### Work required
Print the listing below only from the line that has "Expert: Yes, predicted" through the line that has "Expert: It's computed", exactly, and drop any picture.

### Provided data
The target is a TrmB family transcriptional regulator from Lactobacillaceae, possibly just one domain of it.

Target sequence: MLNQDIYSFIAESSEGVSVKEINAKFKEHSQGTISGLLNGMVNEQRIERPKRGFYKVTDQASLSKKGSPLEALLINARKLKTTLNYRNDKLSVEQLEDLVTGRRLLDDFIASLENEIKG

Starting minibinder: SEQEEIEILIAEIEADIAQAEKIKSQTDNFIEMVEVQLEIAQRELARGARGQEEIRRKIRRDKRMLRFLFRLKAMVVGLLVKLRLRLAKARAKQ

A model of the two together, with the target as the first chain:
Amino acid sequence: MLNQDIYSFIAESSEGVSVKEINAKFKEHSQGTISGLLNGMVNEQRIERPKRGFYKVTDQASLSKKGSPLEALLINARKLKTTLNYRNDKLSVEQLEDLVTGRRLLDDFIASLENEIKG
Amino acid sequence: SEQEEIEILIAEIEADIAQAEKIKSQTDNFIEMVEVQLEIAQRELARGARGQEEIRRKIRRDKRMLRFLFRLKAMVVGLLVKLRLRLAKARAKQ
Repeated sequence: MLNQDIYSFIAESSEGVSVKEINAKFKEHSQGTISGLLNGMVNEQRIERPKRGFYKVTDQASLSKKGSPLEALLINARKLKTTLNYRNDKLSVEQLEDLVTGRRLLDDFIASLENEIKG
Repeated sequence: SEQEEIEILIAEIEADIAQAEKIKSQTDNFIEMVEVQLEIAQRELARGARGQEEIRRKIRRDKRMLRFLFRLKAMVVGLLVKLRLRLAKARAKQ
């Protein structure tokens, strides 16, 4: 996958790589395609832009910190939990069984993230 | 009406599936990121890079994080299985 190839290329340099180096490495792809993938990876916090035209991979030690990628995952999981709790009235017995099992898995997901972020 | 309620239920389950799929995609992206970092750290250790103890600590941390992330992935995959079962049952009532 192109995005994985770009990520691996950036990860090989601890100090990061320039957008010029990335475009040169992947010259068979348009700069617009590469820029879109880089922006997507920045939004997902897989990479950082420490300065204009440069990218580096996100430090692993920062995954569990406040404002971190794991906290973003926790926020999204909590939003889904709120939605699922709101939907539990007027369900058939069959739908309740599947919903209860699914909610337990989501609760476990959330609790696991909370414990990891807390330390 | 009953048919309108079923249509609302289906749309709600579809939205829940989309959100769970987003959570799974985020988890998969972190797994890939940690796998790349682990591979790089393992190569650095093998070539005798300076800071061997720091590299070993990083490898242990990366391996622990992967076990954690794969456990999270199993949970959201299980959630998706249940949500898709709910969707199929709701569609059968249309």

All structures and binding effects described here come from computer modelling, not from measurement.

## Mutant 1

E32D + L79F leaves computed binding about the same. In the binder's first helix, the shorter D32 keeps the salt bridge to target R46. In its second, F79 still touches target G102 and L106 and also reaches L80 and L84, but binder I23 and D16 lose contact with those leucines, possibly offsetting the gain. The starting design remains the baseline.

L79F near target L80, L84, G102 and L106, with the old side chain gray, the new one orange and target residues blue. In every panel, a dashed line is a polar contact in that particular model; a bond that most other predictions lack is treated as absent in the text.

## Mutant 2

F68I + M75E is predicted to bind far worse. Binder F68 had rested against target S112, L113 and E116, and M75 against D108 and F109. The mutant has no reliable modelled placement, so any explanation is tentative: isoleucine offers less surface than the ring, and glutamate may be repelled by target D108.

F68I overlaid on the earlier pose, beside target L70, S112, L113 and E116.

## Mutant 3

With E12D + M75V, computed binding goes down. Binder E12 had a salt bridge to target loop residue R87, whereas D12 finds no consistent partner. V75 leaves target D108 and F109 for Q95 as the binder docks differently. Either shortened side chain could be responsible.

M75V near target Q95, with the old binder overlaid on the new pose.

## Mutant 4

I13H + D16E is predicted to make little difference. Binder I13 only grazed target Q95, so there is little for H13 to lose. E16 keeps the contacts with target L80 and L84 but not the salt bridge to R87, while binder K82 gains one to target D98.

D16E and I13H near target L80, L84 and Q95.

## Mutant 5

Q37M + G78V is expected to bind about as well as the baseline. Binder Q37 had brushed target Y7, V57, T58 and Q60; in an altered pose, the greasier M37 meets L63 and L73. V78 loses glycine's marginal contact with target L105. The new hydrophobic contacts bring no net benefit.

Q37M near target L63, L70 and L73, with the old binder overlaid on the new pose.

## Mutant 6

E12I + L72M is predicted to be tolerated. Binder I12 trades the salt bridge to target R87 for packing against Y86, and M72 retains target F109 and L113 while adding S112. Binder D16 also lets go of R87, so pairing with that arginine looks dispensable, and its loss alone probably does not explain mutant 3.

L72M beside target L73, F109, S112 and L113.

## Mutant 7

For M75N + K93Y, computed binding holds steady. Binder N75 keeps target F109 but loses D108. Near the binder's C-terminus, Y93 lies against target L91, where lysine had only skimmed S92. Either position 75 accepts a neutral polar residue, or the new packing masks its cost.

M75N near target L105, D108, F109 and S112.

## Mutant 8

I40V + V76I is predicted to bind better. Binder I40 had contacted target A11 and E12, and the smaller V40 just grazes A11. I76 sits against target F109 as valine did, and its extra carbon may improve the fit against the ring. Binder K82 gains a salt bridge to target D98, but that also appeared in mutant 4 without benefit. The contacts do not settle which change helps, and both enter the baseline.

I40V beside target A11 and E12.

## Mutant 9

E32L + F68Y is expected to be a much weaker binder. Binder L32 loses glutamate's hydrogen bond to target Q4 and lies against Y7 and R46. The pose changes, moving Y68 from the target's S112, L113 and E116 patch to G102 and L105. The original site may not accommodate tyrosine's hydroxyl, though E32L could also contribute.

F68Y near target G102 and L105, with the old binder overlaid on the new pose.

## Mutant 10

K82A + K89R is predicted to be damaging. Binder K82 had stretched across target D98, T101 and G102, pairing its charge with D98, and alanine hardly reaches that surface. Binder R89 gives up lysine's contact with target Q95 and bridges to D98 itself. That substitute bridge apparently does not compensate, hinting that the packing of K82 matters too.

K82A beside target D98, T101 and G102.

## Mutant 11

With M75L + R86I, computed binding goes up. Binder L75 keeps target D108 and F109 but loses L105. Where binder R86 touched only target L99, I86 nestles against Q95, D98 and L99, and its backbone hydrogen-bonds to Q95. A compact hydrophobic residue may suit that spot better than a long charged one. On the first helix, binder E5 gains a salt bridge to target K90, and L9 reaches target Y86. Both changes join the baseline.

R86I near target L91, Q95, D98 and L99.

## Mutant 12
==
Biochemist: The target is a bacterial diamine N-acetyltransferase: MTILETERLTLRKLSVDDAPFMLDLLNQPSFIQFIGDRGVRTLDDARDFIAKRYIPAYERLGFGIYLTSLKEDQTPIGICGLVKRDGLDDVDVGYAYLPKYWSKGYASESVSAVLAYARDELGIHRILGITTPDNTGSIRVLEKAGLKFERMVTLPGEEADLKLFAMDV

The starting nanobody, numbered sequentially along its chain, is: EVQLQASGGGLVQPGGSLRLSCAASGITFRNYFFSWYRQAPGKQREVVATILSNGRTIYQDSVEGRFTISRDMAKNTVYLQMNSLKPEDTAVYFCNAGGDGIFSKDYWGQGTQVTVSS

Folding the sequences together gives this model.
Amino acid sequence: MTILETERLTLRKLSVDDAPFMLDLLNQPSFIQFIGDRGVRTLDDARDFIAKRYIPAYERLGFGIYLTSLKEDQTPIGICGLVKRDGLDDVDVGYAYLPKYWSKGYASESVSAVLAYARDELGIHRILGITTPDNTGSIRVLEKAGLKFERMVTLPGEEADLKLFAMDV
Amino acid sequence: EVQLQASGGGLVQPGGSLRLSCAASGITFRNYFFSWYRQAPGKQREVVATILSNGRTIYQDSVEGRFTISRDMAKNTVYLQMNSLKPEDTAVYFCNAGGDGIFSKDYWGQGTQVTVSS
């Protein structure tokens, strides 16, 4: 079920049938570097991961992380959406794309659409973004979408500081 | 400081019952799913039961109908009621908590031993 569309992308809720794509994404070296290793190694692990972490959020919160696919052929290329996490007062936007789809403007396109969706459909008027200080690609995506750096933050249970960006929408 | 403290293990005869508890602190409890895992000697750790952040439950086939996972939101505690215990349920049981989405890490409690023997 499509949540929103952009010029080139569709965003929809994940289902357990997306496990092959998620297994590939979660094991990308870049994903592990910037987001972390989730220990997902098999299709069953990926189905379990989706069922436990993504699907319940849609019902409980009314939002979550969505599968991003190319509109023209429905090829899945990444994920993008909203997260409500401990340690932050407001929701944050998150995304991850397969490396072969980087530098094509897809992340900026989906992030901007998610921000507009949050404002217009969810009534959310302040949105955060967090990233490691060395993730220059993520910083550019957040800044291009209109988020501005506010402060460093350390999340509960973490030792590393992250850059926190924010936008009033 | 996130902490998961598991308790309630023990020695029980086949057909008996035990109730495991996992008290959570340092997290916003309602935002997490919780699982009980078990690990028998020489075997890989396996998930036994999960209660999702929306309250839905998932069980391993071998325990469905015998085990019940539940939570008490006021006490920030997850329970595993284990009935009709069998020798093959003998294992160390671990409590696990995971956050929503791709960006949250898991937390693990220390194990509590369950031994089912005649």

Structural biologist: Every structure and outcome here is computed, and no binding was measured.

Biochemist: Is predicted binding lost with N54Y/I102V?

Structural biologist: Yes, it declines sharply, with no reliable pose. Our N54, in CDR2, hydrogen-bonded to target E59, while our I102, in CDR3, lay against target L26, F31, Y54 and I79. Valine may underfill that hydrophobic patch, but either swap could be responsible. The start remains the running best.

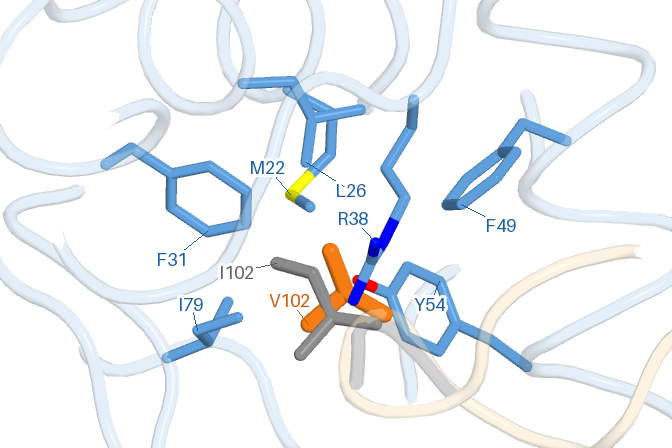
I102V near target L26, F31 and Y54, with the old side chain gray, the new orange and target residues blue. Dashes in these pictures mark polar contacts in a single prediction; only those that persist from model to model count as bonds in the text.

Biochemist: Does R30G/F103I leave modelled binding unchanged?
--
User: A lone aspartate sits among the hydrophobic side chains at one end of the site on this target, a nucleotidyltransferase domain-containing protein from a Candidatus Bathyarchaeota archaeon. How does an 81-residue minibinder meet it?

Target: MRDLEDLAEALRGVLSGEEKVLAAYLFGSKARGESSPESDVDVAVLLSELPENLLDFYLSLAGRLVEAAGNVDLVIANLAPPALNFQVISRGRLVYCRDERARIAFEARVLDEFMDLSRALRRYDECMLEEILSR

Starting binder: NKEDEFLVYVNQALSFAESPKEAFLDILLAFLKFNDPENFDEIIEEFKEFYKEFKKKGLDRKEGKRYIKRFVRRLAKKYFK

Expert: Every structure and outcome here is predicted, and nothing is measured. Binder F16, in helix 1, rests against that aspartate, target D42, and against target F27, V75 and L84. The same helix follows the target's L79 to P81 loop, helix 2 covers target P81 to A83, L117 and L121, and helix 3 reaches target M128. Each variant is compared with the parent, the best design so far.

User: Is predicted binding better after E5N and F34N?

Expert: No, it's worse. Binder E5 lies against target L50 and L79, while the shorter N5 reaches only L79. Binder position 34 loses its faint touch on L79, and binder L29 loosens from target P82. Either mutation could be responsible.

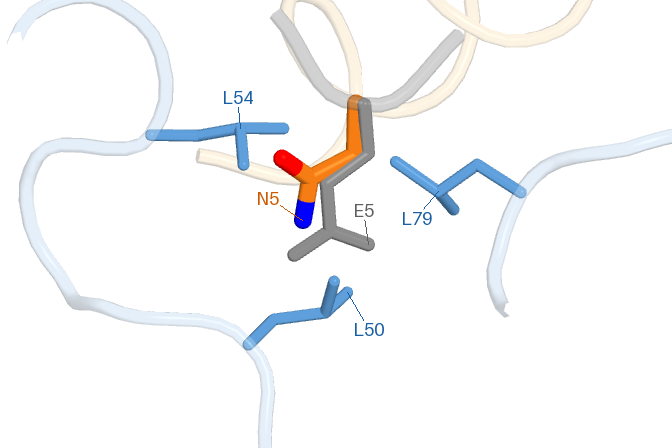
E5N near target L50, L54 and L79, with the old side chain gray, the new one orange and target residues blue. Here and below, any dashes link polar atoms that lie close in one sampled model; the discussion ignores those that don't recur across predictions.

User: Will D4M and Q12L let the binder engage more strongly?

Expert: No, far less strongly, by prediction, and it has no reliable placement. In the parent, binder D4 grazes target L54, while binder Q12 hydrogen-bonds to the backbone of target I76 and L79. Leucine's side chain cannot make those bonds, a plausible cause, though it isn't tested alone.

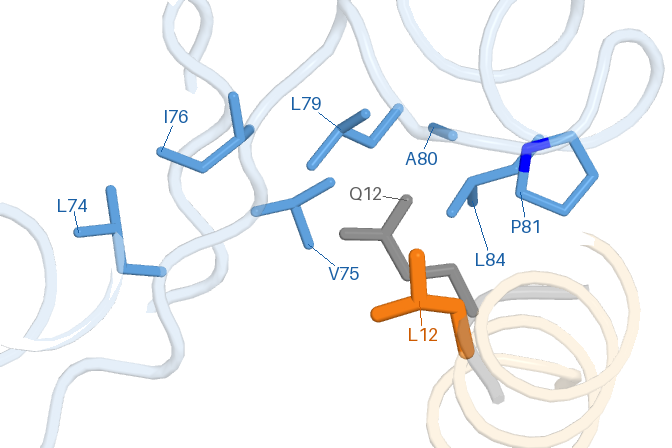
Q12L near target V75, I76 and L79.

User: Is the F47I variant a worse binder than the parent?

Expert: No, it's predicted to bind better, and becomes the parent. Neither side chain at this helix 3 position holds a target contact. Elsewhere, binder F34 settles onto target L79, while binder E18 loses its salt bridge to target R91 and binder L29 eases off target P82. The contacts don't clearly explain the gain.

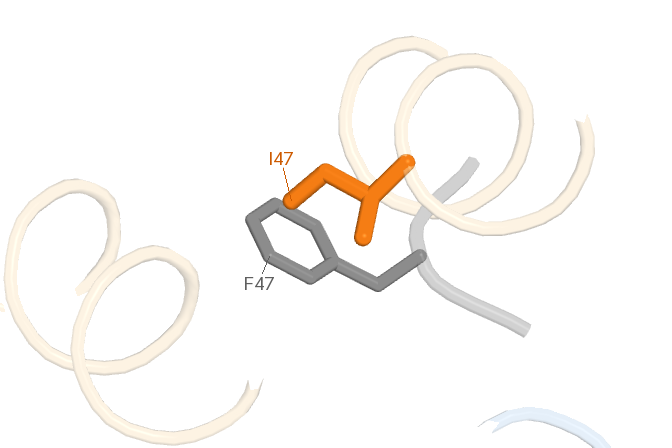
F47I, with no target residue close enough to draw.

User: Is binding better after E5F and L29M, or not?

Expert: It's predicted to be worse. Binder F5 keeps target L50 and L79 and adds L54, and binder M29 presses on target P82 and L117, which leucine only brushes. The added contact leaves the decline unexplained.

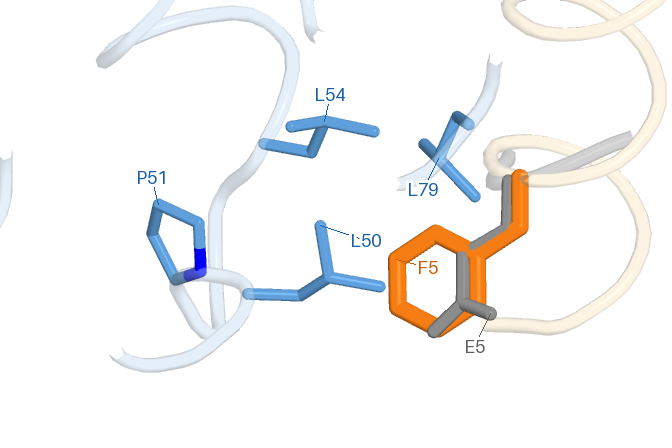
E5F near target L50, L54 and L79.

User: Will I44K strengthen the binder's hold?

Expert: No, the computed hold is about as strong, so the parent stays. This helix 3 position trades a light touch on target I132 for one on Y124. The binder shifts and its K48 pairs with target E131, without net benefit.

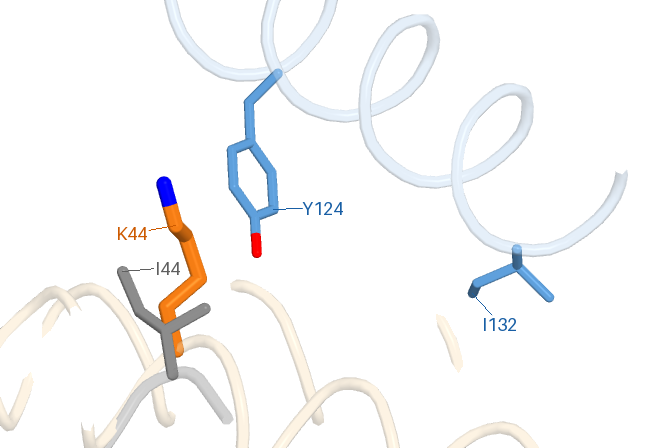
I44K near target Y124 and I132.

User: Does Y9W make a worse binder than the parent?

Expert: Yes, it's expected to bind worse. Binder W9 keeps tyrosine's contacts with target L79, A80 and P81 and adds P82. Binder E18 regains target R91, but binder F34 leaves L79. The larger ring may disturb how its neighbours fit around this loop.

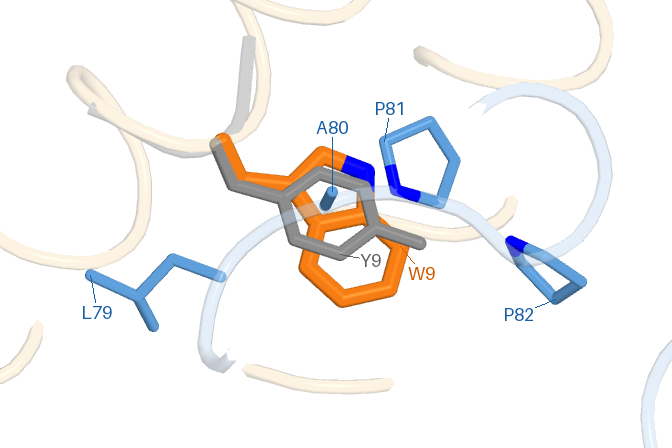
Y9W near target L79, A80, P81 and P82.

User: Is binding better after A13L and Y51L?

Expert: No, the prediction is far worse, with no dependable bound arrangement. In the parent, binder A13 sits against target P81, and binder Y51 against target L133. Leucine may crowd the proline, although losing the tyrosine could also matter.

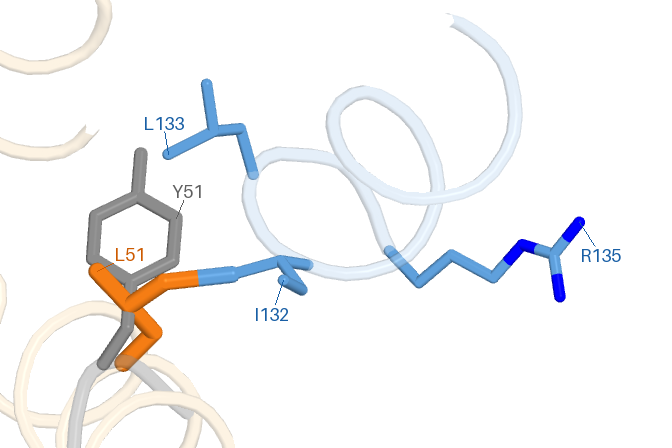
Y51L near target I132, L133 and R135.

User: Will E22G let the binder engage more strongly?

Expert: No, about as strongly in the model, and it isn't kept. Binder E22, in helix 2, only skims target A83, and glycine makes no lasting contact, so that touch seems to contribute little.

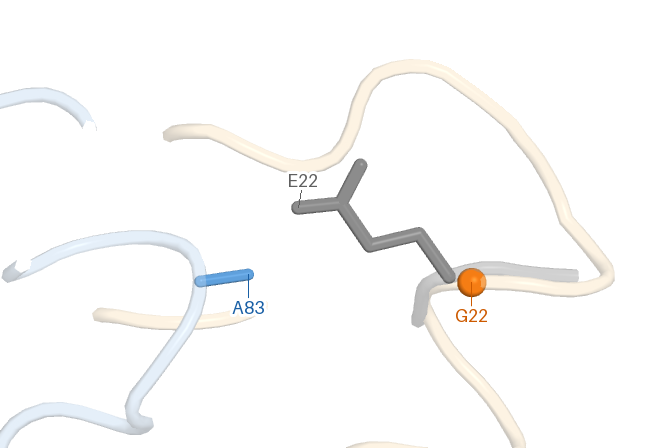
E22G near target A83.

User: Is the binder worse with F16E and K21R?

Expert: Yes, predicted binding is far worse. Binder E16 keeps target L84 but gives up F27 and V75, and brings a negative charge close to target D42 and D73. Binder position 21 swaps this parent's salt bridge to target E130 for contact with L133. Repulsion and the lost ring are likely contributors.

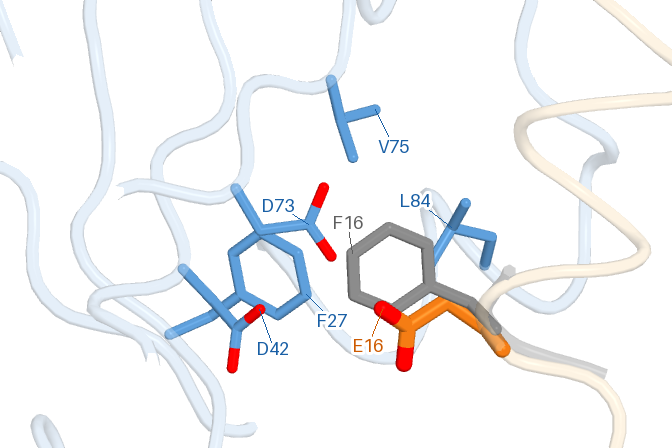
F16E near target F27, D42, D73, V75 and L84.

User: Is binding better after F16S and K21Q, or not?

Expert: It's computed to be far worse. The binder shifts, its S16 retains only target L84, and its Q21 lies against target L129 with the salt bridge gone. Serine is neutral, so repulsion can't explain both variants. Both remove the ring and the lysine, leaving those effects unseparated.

### Answer for this exercise
Expert: Yes, predicted binding is far worse. Binder E16 keeps target L84 but gives up F27 and V75, and brings a negative charge close to target D42 and D73. Binder position 21 swaps this parent's salt bridge to target E130 for contact with L133. Repulsion and the lost ring are likely contributors.

F16E near target F27, D42, D73, V75 and L84.

User: Is binding better after F16S and K21Q, or not?

Expert: It's computed to be far worse. The binder shifts, its S16 retains only target L84, and its Q21 lies against target L129 with the salt bridge gone. Serine is neutral, so repulsion can't explain both variants. Both remove the ring and the lysine, leaving those effects unseparated.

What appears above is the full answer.